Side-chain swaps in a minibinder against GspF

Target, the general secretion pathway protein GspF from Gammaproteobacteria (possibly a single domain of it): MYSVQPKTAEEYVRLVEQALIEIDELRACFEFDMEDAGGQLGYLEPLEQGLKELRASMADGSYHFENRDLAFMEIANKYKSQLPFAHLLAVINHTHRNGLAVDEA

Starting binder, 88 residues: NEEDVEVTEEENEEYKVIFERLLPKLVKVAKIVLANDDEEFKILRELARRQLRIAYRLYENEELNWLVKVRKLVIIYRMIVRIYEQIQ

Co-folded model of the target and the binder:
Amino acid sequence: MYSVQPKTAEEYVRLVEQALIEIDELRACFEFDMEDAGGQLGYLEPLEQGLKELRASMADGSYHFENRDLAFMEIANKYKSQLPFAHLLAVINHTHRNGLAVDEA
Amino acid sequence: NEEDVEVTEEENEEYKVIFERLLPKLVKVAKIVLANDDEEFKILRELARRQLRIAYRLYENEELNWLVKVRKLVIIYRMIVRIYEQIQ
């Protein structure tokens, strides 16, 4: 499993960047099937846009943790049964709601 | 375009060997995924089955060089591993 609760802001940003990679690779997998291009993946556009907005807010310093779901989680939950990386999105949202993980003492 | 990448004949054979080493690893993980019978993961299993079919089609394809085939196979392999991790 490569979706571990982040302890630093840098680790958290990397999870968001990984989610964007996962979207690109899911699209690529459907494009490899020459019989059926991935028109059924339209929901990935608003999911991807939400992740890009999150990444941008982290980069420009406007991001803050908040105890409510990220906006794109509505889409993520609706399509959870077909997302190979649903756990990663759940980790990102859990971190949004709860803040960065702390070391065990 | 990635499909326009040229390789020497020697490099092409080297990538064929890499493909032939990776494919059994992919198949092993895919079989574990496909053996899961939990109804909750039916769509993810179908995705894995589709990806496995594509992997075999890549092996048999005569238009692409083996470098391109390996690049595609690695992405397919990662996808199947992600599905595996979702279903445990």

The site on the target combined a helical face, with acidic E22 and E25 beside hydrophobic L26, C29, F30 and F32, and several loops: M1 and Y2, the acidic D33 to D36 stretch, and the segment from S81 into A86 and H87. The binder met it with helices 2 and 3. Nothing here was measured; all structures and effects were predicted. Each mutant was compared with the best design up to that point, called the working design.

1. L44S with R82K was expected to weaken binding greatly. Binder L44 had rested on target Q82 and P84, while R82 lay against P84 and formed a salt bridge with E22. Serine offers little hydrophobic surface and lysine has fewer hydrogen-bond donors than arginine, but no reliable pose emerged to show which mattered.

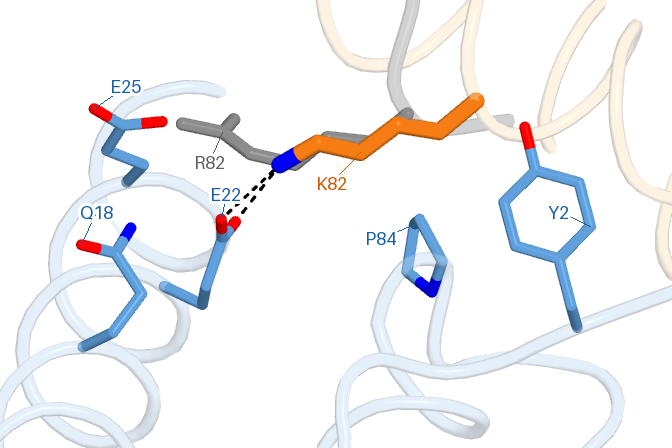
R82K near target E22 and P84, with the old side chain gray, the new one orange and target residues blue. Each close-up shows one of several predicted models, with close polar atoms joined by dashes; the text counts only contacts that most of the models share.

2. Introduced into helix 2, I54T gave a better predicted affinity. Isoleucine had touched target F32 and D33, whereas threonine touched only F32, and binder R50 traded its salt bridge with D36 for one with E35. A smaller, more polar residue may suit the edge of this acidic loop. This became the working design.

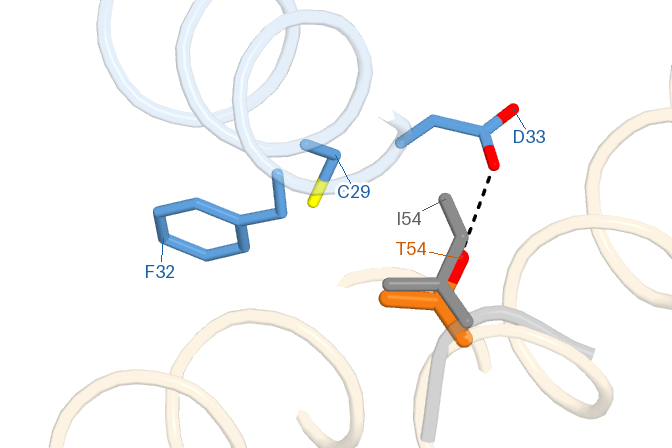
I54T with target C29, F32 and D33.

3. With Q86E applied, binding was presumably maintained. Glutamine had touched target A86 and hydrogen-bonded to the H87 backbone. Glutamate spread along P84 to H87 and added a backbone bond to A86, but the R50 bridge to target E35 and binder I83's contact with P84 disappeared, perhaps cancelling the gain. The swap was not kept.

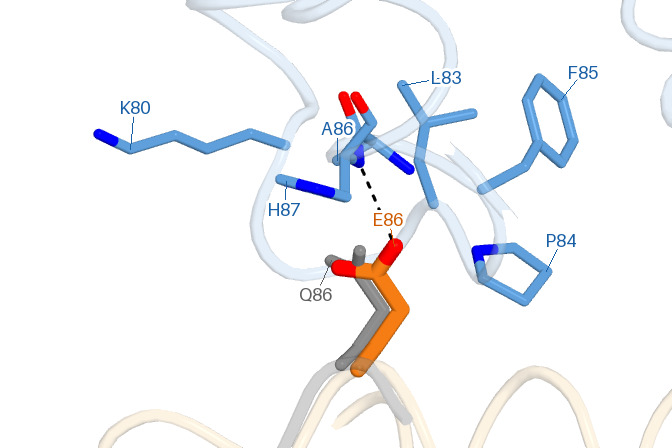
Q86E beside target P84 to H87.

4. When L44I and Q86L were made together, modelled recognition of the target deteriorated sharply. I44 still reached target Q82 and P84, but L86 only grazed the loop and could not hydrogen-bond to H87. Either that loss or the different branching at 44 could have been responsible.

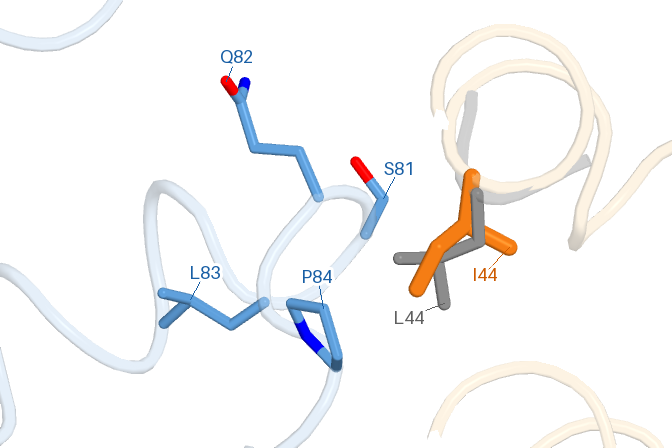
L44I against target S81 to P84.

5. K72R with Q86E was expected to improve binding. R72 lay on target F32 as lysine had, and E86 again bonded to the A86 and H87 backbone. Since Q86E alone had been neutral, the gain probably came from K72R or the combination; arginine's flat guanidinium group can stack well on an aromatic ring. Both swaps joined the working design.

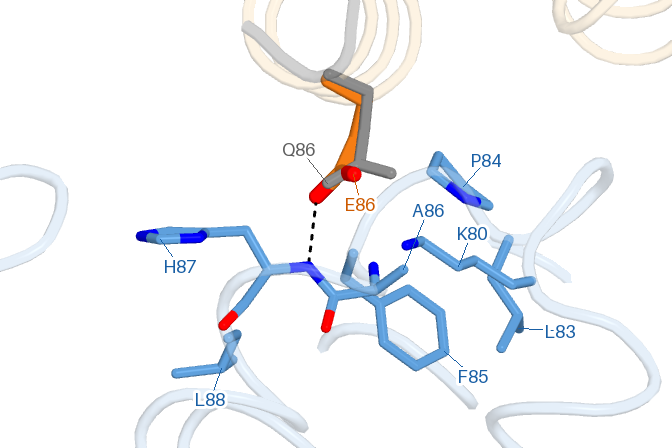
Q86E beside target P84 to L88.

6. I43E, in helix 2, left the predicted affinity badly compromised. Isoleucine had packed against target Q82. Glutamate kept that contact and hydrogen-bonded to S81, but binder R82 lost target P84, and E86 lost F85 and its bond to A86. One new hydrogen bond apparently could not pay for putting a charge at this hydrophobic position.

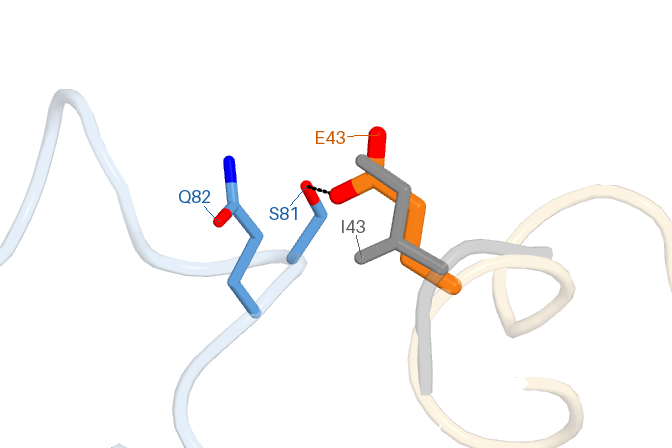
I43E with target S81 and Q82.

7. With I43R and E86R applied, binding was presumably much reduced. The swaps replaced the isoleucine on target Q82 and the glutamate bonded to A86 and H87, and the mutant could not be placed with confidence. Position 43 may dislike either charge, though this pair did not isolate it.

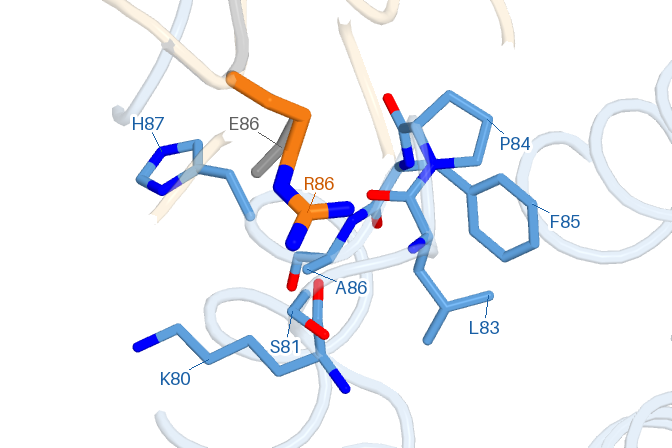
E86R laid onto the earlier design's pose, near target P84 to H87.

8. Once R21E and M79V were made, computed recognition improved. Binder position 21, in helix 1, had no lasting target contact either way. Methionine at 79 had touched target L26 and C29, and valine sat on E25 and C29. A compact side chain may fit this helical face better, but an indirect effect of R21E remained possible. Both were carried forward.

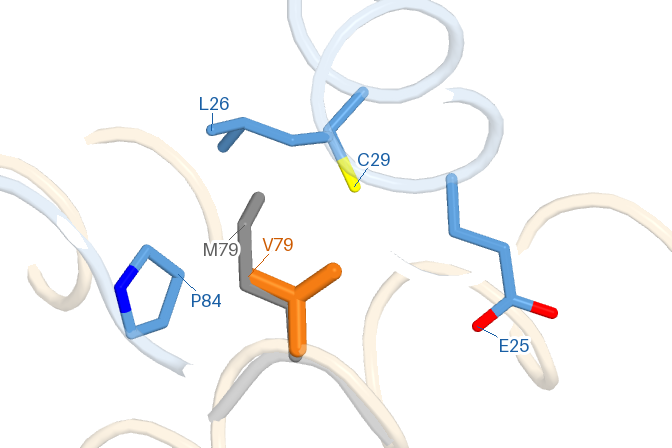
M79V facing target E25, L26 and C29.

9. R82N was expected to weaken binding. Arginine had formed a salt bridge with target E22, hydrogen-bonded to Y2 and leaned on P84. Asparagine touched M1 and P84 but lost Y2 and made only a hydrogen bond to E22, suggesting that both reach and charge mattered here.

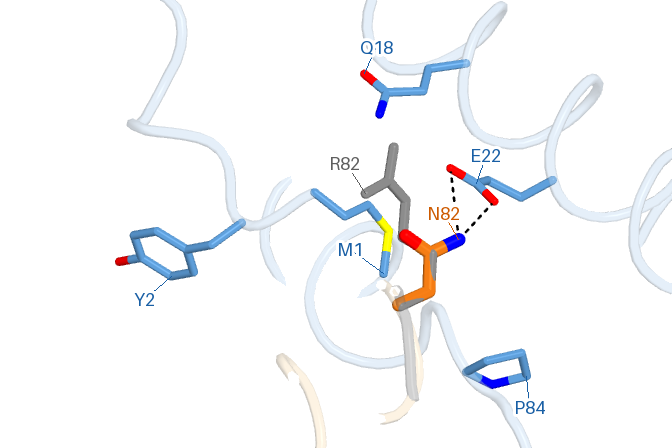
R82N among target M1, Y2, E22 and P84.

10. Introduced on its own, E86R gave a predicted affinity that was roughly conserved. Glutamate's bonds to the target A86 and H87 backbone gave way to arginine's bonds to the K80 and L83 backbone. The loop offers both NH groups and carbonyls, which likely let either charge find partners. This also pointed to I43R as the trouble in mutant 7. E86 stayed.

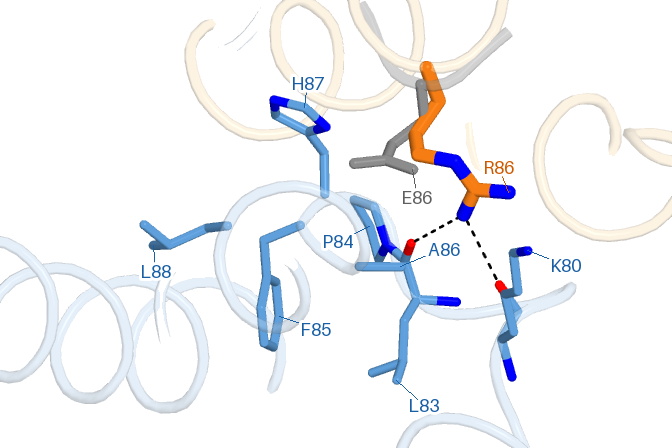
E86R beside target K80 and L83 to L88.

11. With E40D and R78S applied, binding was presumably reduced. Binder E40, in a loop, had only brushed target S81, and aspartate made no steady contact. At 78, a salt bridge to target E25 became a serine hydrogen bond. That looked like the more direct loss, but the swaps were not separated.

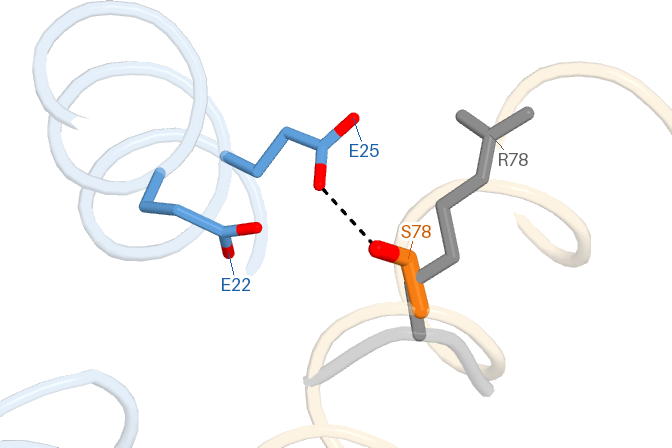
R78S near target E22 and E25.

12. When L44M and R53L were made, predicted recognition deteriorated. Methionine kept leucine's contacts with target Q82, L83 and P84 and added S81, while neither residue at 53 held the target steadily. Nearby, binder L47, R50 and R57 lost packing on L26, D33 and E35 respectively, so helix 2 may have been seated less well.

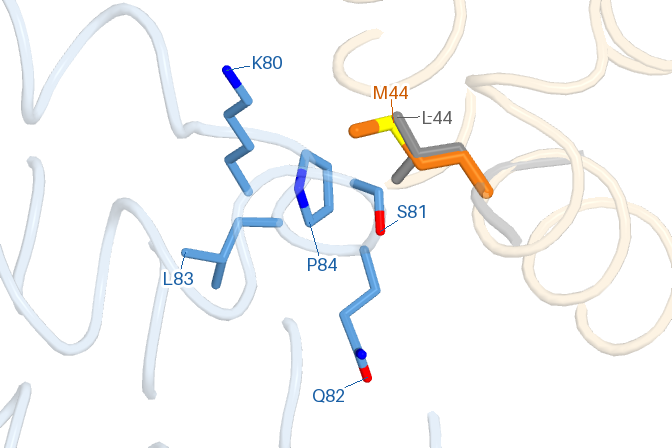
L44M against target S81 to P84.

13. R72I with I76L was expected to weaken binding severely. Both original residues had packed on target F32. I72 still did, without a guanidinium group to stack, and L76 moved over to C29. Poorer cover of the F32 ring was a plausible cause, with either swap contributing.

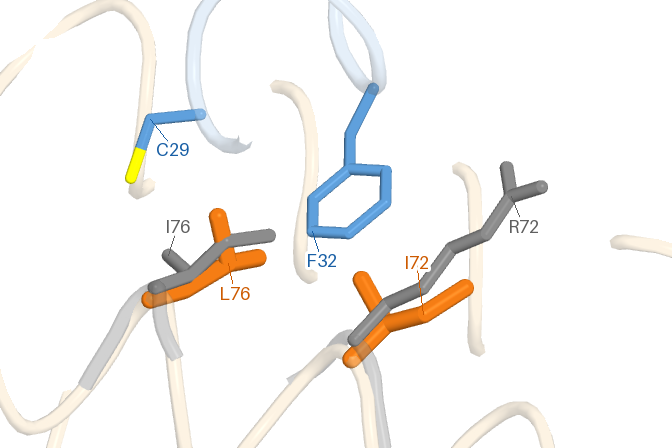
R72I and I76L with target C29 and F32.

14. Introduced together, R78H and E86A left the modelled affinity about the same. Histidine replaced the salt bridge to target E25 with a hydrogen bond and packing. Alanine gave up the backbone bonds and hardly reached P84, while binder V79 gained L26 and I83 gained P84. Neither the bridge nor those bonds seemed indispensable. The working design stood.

+++

How to complete this task: Nothing but a number is needed: tally the lines of the listing that contain "sequence".

Solution: 2